Frankly, I can’t think of many situations where I’d like to trade 1.5 * extra capacity for 0.1 * durability, apart from sneakernet thumb drives, which spend most of their time sitting around unplugged. You can write more passes to an LTO-5 or T10K tape than you can to devices made from 3-bit flash!

Like Visiotech, I have seen enough scares w.r.t. limited lifetime components getting automatically aged to failure – laptop hard drives getting their heads loaded/unloaded every few seconds when running perfectly normal Linux distros is the example that comes to mind – that I would rather not assume perfectly well-behaved behaviour from all the components in my system, including the wear levelling firmware on the flash device itself.

I’d really like to see hybrid SLC/MLC devices which absorb most of the small and “scrubby” writes onto durable SLC, with migration out to MLC as the data ages, or direct to MLC for big writes. Then you could have your filesystem journal and data going to the same SSD with good performance and durability for both cases.

Robert Pearson August 25, 2010 at 6:16 am

RE: “I’d really like to see hybrid SLC/MLC devices”
So would I.
Excellent paragraph.

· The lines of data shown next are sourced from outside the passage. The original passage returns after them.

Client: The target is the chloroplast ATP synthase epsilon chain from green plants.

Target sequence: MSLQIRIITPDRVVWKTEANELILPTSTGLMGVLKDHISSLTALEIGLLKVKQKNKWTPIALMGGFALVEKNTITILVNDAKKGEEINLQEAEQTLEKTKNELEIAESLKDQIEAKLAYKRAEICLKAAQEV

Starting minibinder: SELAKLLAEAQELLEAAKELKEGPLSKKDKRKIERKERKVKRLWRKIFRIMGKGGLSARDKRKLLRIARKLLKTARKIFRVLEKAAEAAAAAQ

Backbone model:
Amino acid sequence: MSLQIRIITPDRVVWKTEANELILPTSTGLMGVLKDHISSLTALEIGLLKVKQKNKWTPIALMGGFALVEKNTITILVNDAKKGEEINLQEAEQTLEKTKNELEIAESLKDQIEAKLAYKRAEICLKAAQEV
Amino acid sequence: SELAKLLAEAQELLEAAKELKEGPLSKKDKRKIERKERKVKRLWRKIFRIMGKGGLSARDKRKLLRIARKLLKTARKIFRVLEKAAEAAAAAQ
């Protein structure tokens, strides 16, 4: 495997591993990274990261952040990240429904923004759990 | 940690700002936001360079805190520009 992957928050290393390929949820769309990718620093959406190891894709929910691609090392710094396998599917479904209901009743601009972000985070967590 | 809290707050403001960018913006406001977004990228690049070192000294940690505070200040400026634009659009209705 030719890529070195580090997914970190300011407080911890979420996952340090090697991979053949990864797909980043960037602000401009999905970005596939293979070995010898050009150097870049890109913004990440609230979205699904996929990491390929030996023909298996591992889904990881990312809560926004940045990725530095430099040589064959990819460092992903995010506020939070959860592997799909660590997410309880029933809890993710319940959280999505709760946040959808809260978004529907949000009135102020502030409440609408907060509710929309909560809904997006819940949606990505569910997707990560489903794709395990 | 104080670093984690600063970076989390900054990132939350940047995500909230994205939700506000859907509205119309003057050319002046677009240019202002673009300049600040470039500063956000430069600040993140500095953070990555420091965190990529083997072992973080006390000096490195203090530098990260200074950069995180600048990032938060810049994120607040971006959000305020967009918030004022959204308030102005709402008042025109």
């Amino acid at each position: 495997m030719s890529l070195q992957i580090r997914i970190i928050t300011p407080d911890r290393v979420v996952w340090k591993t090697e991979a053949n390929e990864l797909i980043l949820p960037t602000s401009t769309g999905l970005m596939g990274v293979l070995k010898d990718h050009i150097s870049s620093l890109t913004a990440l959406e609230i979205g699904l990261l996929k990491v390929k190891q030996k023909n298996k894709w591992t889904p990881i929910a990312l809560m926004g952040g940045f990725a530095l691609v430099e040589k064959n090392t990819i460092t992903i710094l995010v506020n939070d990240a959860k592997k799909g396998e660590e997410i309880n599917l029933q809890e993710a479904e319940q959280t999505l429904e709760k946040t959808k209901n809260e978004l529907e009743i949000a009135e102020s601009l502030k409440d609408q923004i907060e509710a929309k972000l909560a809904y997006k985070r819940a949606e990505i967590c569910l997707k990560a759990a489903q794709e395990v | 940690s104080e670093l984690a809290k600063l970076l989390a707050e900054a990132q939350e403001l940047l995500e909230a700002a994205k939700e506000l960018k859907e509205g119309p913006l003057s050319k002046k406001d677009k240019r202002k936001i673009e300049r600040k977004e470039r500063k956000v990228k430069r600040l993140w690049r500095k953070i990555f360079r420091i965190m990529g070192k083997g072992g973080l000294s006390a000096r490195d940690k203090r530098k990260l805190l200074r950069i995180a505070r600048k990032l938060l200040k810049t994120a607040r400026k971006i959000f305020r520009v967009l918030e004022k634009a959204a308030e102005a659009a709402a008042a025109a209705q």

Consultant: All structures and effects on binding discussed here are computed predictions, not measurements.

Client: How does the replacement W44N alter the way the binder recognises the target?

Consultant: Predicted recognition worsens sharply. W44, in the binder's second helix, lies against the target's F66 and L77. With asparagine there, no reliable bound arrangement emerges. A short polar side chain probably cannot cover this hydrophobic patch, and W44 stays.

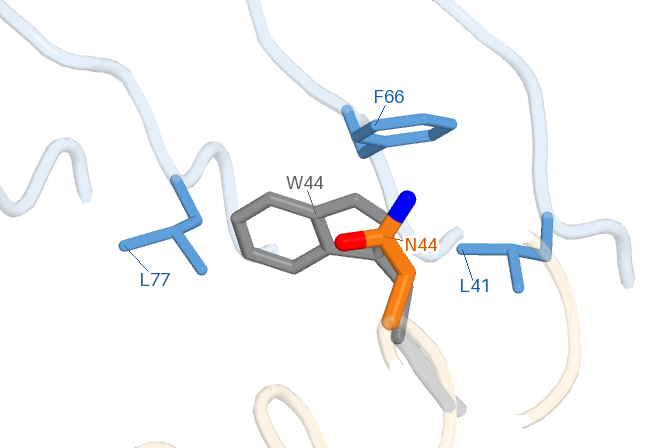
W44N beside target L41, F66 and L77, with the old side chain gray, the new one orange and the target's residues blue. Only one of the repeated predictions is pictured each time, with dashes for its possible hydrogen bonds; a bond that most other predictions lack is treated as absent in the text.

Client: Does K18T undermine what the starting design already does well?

Right to the point.
When I talk to designers and Storage people they seem in lock-step with the “a write is a write is a write” approach. This means they want one super-quick write and not have to worry about accesses anymore. Speed and Capacity seem to be the defining parameters. Those parameters were about the limit for “Rotating Rust”.
SSD/Flash provides a whole new world of possibilities.
What if we had a BackBlaze box, http://storagemojo.com/2009/09/01/cloud-storage-for-100-a-terabyte/, that could be all-of-a-kind or mixed “Rotating Rust”, SSD, pluggable Flash (easily plug-n-play for archiving Information) and was User configurable? Needs to be very modular. Quite a design challenge. Texas Microsystems also has the technical ability to produce one of these.
I’m not sure who has this type of “SSD of the Future” on the drawing board.
What this type of box gives is a feature/function set that makes tiering, layering, replication, and a host of other Information Management Strategies with tools very available and configurable.
Being configurable extends the useful life of the boxen. Some people want planned obsolesence or “throw-away” Storage.
Maybe we want Storage that is Mobile, Agile and Transparent?
Push-pull-click-click we just redeployed several Petabytes of Storage (Mobile) and re-configured it on the fly (Agile) to support a new Line of Business showing explosive growth and we did it all from a browser on a desktop/laptop (Transparent). It was even preloaded with test suite Information and run through the Test Suite for that Line of Business before being brought on line. A layer of SSD/Flash allows this to be done.
This brings up the point of where do we want the intelligence?
In the boxen (fastest) or external (latency?). We might need a new “bus” structure defined to handle this.

Cialis February 16, 2011 at 12:25 am

I hope that there is little or no slower read/write with 3BPC vs. 2BPC Looks like I have a reason to wait for the next big SSD tech.